═════ Given information

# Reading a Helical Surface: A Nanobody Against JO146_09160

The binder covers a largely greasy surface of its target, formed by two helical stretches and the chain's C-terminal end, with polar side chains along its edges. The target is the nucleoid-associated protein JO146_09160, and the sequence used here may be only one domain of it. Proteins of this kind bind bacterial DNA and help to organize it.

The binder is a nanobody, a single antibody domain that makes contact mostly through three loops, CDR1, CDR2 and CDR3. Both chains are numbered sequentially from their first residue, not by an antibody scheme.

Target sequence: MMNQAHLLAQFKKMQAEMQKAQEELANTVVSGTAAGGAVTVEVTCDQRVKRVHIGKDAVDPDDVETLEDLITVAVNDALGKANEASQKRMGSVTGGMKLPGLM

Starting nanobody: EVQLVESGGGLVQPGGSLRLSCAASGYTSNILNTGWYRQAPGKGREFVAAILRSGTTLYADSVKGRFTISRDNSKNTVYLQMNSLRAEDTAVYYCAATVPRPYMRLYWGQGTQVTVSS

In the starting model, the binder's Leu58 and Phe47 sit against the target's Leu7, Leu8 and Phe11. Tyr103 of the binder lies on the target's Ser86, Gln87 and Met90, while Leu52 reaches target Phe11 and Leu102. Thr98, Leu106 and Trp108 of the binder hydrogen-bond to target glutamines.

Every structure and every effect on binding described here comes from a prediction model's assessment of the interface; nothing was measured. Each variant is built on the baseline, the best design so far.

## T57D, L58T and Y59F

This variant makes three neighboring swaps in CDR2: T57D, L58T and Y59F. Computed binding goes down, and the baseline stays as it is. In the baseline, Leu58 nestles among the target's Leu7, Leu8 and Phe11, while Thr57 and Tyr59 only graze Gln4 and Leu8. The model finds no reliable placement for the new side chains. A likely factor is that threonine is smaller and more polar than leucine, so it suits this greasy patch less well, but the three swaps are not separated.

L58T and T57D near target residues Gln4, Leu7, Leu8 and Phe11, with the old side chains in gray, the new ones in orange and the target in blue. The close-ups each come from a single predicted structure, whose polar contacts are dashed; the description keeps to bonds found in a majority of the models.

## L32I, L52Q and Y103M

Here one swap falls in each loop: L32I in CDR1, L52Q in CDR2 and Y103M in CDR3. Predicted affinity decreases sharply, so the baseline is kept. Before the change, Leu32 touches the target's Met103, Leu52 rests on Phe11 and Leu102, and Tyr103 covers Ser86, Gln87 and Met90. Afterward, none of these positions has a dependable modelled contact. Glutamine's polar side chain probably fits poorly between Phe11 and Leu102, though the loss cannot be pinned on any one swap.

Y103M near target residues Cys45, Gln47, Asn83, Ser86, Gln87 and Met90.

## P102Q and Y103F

══════════

Search the entries above for lines containing the word "binding", and copy each one.

Every structure and every effect on binding described here comes from a prediction model's assessment of the interface; nothing was measured. Each variant is built on the baseline, the best design so far.
This variant makes three neighboring swaps in CDR2: T57D, L58T and Y59F. Computed binding goes down, and the baseline stays as it is. In the baseline, Leu58 nestles among the target's Leu7, Leu8 and Phe11, while Thr57 and Tyr59 only graze Gln4 and Leu8. The model finds no reliable placement for the new side chains. A likely factor is that threonine is smaller and more polar than leucine, so it suits this greasy patch less well, but the three swaps are not separated.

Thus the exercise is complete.